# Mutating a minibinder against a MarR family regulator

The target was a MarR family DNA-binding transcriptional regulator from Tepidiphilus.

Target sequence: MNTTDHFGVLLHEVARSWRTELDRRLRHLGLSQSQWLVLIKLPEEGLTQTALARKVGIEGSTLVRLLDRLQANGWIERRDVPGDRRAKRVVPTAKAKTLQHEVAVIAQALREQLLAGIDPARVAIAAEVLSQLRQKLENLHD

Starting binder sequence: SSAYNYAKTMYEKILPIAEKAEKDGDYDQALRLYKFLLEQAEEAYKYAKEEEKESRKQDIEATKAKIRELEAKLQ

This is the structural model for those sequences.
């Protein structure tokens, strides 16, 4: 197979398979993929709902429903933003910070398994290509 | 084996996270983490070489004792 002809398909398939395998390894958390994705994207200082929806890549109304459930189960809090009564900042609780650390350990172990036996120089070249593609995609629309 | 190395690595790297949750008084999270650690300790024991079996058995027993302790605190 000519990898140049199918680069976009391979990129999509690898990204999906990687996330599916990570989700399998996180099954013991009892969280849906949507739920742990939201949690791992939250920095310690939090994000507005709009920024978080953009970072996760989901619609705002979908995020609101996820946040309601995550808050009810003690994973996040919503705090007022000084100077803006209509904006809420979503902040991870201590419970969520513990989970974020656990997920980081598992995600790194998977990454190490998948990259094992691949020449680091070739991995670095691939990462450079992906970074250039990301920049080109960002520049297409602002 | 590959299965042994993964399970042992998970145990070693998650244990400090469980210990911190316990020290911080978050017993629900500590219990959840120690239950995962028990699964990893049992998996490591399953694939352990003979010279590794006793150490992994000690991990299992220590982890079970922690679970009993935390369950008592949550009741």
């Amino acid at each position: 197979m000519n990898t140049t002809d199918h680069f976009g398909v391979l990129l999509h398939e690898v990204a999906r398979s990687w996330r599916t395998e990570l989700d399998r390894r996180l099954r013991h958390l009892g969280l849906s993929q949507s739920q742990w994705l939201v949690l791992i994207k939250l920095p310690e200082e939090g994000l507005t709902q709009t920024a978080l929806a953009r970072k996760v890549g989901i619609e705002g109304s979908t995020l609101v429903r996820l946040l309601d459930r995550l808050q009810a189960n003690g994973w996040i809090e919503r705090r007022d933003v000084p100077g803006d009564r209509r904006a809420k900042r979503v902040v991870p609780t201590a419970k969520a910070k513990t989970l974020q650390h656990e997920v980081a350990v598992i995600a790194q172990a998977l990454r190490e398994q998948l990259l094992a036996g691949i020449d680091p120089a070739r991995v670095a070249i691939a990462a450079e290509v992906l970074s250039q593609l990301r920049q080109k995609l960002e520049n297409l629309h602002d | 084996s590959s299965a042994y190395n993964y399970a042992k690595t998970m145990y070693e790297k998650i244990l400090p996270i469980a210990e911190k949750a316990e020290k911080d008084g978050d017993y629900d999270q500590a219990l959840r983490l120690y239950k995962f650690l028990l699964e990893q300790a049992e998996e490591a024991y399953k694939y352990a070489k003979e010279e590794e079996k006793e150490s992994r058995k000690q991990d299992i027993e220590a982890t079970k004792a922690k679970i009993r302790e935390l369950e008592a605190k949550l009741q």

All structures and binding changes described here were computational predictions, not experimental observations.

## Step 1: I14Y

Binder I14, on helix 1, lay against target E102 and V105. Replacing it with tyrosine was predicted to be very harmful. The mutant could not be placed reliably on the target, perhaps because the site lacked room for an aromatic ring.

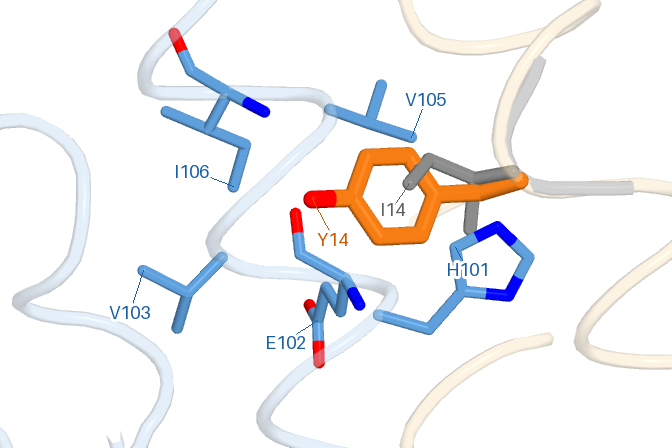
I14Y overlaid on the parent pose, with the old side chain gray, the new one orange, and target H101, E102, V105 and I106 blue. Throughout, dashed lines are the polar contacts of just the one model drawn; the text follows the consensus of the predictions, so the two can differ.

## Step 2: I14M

■ ■ ■ ■ ■ ■ ■

▶ Task description: Show every line of the material above in which "binding" is present.

▶ Your solution:
The target was a MarR family DNA-binding transcriptional regulator from Tepidiphilus.
All structures and binding changes described here were computational predictions, not experimental observations.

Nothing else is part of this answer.